神棍心中一動:「那當時,人頭樁裡有人頭嗎?」

「有啊,好在都是上了年頭的骷髏頭。戴叔,就是我們領頭的,說這是正常的,佤寨的獵人頭,五幾年才絕跡,有些地方,還留存著以前的人頭樁,也不奇怪。」

神棍追問:「然後呢?」

「然後,我們又發現了牛頭架著的老木段,木段的槽裡還有鼓槌,大家就爭論起來,有說是鼓,有說不是。」

神棍給她科普:「那就是鼓,佤族的通天木鼓,上頭那個中間窄、兩頭寬的槽是音槽,方便敲擊發聲。佤族人認為,敲響木鼓,可以和天神交流。為什麼‘獵人頭祭木鼓’總是放在一起說,因為獵人頭就是為了血祭,以前的人認為,要是不祭祀,這木鼓就敲不響,敲不響,就沒法跟天神溝通。」

曉川「啊」了一聲:「沈老師你真厲害,不愧是做專業考察的。後來爭論不下,鐵頭就把鼓槌拿出來,咚咚敲了幾下,你還別說,這個老木段的不同部位、敲出來的聲音還真不一樣。

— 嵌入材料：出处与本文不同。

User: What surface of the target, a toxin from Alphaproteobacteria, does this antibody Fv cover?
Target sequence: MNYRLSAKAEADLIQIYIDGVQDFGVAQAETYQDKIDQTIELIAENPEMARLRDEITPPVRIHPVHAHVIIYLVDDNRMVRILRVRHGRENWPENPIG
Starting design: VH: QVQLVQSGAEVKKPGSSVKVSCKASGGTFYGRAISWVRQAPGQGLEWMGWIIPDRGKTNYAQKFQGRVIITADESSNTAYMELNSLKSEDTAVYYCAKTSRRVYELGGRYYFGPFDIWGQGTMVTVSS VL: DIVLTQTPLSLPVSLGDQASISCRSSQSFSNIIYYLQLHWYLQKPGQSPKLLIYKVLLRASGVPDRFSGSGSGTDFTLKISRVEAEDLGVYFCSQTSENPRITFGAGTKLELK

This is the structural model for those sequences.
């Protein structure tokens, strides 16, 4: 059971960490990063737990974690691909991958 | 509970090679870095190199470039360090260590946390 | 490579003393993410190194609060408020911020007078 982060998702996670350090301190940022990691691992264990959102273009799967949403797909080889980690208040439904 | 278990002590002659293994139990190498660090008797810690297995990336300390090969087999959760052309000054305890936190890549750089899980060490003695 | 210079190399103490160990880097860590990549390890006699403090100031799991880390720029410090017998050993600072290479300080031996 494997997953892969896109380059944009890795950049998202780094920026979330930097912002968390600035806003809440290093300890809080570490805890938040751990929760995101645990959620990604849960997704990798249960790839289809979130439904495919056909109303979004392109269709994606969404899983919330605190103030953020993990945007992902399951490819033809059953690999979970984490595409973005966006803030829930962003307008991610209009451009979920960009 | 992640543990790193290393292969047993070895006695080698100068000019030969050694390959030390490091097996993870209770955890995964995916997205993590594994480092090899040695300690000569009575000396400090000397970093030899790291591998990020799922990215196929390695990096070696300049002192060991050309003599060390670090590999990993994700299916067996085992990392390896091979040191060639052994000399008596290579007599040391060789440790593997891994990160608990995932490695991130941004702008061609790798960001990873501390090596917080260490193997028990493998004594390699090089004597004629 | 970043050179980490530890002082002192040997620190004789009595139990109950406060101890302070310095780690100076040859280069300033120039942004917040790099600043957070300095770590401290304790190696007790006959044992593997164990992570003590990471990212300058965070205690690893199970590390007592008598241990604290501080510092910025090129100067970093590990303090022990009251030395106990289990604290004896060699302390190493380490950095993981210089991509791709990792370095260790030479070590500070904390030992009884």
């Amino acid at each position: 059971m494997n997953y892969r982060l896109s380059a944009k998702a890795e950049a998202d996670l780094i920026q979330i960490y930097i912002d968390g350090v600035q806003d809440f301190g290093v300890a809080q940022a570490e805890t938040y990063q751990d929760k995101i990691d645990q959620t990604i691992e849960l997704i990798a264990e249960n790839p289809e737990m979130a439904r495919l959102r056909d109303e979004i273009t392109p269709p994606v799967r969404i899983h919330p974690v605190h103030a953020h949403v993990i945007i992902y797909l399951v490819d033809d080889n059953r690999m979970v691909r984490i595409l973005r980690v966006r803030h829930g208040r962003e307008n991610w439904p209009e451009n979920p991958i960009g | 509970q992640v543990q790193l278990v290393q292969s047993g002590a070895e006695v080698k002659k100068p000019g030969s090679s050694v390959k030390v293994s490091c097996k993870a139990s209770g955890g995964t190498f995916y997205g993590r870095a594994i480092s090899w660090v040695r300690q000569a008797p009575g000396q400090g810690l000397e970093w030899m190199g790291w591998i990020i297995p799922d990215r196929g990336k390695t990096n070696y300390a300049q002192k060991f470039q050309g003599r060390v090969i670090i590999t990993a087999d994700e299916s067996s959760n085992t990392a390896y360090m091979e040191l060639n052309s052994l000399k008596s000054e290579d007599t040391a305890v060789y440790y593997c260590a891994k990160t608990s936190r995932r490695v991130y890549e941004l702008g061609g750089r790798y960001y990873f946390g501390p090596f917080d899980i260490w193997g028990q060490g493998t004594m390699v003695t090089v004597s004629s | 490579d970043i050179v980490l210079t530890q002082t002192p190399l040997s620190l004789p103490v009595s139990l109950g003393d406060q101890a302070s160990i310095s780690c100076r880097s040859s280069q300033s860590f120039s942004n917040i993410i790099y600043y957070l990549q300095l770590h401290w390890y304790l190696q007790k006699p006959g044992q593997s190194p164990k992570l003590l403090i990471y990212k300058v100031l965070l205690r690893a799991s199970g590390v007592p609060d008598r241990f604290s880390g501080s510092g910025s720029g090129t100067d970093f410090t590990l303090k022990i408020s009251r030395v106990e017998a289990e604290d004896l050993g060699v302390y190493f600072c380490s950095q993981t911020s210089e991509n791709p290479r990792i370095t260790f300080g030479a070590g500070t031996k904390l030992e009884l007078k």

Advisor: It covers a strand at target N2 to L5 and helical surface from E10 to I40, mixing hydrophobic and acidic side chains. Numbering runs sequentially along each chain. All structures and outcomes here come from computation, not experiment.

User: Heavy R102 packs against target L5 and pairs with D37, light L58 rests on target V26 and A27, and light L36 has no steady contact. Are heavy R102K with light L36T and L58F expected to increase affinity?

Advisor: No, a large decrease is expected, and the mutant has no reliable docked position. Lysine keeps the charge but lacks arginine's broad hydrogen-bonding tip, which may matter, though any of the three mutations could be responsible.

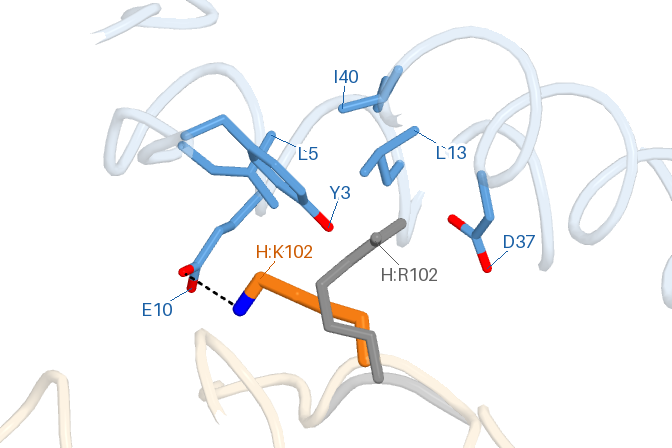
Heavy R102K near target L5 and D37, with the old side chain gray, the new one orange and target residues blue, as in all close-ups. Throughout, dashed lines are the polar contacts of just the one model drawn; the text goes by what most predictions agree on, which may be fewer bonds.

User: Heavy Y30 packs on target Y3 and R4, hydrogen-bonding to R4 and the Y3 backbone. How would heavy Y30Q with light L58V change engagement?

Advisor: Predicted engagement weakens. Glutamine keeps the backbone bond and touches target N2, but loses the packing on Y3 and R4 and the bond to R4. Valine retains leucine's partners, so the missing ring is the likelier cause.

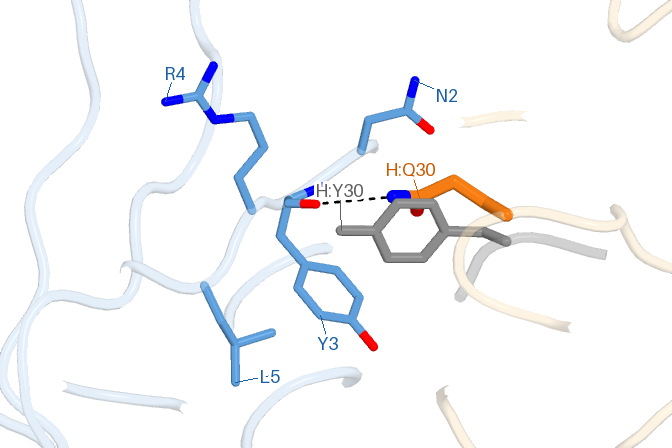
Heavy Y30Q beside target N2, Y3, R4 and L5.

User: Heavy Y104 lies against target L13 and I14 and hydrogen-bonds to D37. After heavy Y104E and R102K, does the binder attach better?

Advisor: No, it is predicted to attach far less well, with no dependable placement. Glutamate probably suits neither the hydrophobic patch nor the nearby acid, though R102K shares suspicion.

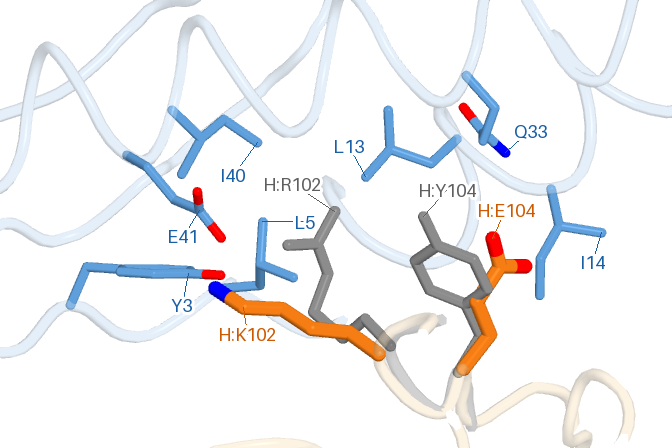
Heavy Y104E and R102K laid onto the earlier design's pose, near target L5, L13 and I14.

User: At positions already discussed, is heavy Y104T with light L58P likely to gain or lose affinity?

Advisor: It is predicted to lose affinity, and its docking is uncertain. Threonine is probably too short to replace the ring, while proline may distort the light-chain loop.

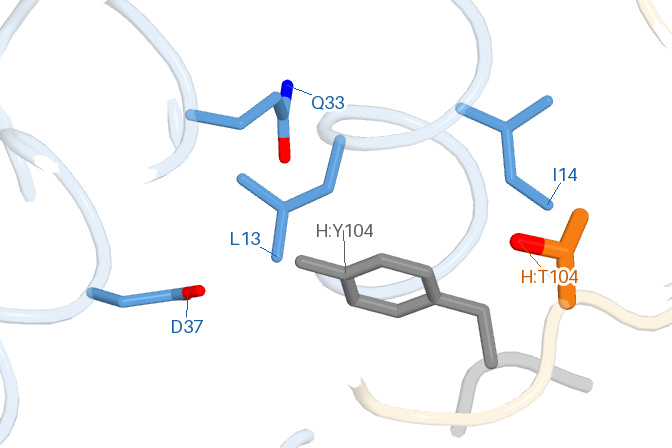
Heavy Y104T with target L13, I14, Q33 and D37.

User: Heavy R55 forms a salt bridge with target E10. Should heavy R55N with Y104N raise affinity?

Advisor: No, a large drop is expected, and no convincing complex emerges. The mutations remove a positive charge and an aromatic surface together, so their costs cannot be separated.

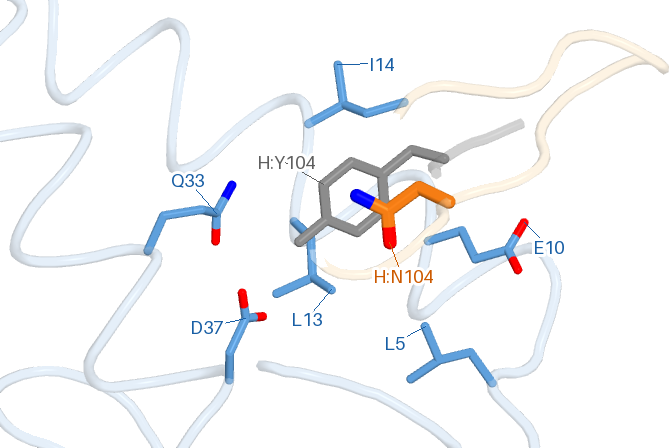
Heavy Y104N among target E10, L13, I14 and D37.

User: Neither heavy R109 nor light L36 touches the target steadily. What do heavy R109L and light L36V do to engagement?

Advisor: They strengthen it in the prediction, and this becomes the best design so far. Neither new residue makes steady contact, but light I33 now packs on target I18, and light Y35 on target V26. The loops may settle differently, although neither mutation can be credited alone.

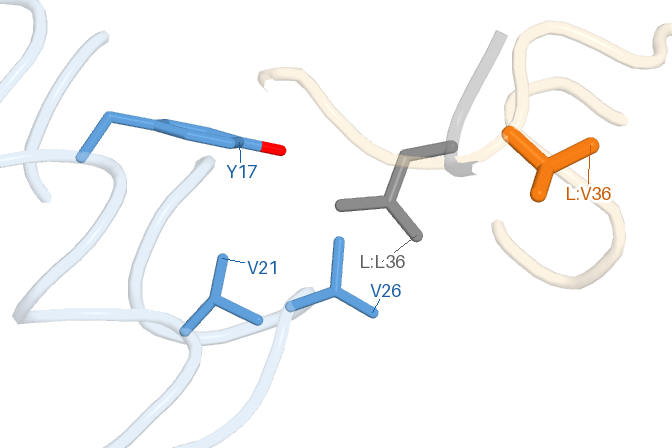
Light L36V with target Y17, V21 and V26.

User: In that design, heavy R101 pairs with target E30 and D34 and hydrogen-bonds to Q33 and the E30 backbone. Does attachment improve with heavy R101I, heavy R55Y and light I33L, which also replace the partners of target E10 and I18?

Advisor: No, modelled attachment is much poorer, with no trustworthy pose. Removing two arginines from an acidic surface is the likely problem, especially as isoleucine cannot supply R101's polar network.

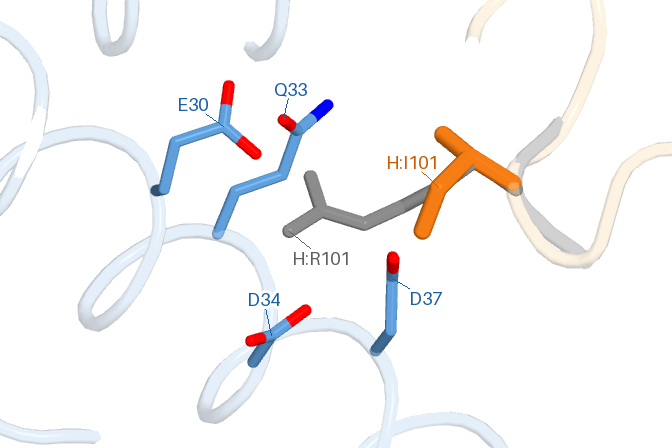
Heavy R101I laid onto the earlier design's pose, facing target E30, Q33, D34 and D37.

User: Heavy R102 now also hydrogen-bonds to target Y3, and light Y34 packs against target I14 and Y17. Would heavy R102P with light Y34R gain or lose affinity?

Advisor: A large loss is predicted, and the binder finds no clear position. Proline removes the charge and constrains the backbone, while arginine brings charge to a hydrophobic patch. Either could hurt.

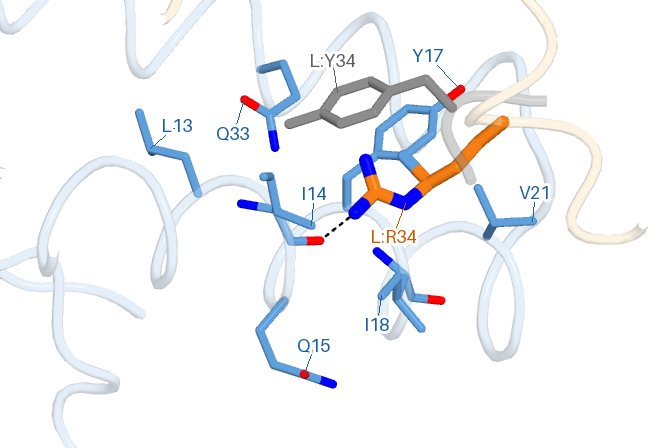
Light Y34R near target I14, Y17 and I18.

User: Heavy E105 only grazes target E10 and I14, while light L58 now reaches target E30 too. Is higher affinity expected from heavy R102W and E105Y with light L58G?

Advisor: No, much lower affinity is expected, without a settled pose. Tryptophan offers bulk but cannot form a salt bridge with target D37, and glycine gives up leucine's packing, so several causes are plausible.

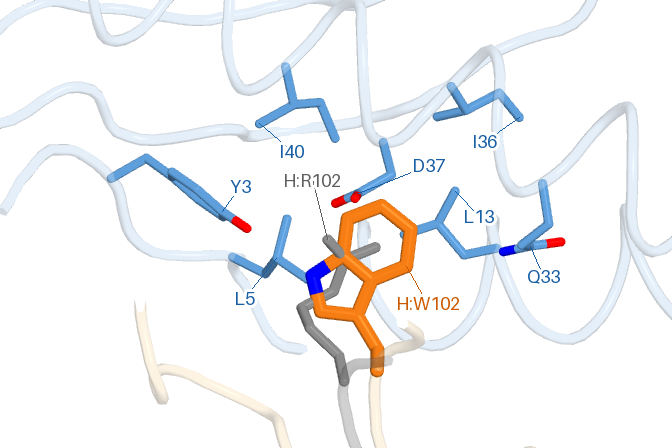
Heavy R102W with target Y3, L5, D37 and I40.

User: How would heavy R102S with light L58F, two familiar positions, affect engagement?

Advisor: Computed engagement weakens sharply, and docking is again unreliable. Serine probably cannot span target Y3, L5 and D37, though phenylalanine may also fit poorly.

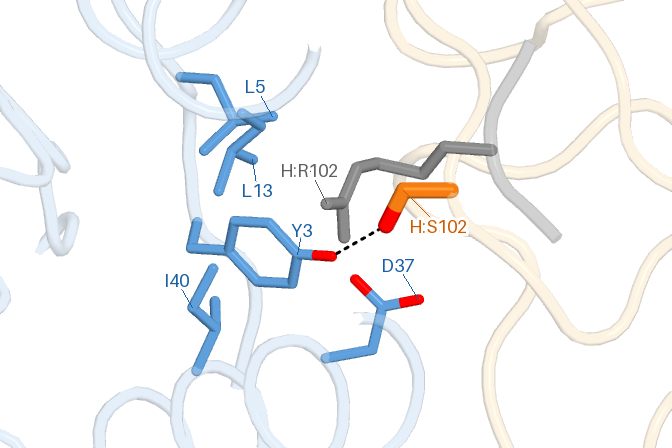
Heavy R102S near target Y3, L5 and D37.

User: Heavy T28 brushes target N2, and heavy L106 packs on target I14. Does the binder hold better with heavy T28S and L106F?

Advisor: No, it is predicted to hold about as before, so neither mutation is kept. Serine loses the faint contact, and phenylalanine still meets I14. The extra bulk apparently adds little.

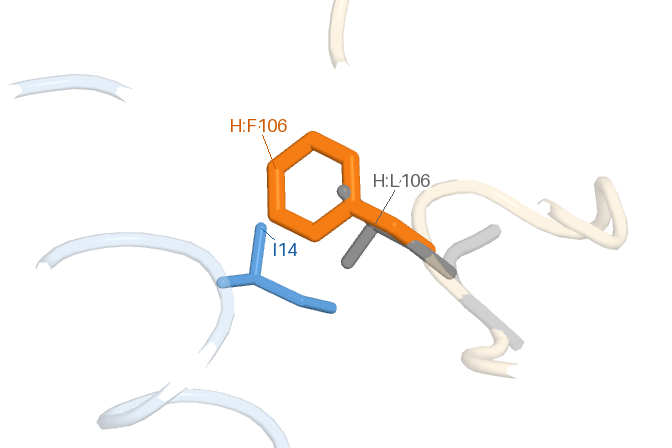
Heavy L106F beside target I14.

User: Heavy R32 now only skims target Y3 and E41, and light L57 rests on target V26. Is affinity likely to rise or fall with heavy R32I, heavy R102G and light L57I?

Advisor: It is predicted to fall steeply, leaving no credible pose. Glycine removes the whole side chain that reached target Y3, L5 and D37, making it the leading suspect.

」

肖芥子翻了個白眼:又是這個叫鐵頭的,挑蜘蛛網是他,敲木鼓也是他,手還真賤。

曉川的聲音發顫:「再然後……」

她打了個激靈,往廖揚身邊湊了湊。

神棍莫名其妙:「再然後怎麼了?」

再然後,不知道怎麼的,鐵頭沒再敲鼓了,但木鼓聲還是一直在響。

那種沉悶的、不祥的鼓聲,像避不開的磔磔陰笑,從四面的霧裡來,從腳下的土地裡來,鋪天蓋地,無處不在。

大家被嚇到了,互相催促著說快走快走、趕緊離開這片林子,然而走了沒多久,突然撞見一群可怕的人,就跟剛剛在樹下的那幾個一樣,光腳赤著上身,頭上戴牛骨,臉上彷彿抹了油彩、一道一道。